Islets in the Azores, Portugal

The Madalena Islets (Ilhéus da Madalena) are two uninhabited islets located in the Faial-Pico Channel about 0.5 nmi away from Madalena harbor, off the coast of the island of Pico in the Portuguese archipelago of the Azores. The islets are also visible from Horta, Faial, and from the ferries which travel regularly between Horta and Madalena. Locally, the shorter of the two islets is known as Ilhéu Deitado ("Lying Down" Islet), while the taller islet is known as Ilhéu em Pé ("Standing Up" Islet).

==Geography==
The Madalena Islets are the exposed remains of a submarine volcano which have been eroded by the sea and seismic activity over the ages. The space between the two islets is the old volcanic crater formed of tuff rock and is approximately 20 m deep. The rocks are composed mainly of compacted palagonite tuff. Surrounding waters include sandy clearings and areas of small sea-eroded rocks called calhau rolado ("rolled pebbles") in Portuguese.

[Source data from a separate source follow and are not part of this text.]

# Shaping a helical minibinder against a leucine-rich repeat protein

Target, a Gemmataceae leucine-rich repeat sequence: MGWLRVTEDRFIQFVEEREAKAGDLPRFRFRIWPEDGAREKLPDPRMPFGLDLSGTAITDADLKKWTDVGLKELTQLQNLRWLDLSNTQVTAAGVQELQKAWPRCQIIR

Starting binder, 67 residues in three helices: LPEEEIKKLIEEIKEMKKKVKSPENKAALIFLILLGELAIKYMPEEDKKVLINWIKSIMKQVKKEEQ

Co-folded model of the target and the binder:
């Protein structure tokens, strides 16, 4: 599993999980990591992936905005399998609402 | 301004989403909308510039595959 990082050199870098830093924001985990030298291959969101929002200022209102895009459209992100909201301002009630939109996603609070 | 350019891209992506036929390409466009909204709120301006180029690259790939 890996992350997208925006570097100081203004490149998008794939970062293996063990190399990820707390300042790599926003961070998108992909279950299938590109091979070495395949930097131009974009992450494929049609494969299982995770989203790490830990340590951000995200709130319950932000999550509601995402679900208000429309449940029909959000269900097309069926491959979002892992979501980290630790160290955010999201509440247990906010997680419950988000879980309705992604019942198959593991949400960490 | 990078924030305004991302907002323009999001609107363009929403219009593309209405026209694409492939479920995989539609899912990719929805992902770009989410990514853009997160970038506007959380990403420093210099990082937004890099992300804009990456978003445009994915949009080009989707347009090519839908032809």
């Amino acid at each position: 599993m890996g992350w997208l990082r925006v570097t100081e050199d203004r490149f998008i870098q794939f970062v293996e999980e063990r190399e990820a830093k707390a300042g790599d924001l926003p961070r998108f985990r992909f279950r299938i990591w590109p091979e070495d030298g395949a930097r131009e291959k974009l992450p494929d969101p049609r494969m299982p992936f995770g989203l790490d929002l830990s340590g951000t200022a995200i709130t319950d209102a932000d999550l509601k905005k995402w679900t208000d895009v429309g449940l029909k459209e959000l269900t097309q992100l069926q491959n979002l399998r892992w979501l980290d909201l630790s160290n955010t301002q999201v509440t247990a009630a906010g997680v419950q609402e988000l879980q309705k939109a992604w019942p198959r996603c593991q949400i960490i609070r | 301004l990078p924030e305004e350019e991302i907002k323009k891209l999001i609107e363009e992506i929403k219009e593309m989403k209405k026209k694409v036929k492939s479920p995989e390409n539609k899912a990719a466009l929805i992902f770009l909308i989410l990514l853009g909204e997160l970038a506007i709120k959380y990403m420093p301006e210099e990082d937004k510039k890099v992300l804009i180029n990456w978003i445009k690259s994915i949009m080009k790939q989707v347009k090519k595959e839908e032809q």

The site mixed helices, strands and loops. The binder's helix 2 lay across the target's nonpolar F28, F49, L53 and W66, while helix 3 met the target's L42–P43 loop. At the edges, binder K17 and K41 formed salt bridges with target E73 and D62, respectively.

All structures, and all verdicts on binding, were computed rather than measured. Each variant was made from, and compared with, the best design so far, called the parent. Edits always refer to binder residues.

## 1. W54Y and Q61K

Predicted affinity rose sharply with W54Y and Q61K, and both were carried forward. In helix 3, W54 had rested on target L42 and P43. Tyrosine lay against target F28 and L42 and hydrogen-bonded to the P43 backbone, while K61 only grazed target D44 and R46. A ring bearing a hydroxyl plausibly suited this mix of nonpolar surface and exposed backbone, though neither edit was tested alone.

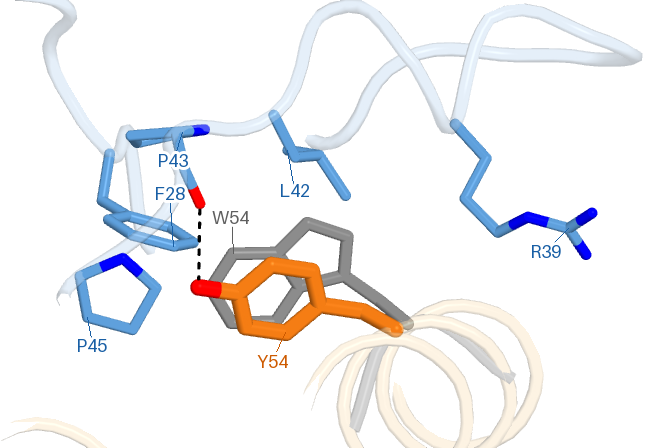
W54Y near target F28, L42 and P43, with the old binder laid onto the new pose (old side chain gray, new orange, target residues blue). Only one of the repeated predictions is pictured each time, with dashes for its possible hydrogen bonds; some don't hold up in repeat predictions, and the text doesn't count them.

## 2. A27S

Ilhéu Deitado is approximately 52 m in height and Ilhéu em Pé is approximately 59 m tall.

===Biome===
Terrestrial plants present on the islets include endemic Azorean flowering plants such as Spergularia azorica and vidália (Azorina vidalii). Aquatic plants growing in the waters around the islets include the brown alga Sphacelaria plumula, and the red algae Lithophyllum incrustans and Pterocladiophila capilacea.

Various marine birds shelter on the islets, including common tern, Cory's shearwater, Eurasian whimbrel, grey heron, Kentish plover, roseate tern, ruddy turnstone, and sanderling. The waters surrounding the islets are home to common bottlenose dolphins, Atlantic bonito, groupers, and needlefish.

Since June 1995 the Madalena Islets have been recognized as a protected Natura 2000 site by the European Environment Agency under the Habitats Directive. There are ongoing efforts to formally protect the islets locally as one of the protected areas of the Azores, thus far unsuccessful.

Experienced scuba divers may visit the islets, particularly the small bay between them. Divers should exercise immense caution leaving this protected bay due to the strong currents in the Faial-Pico Channel, and so as to avoid the ferries and other vessels plying the channel.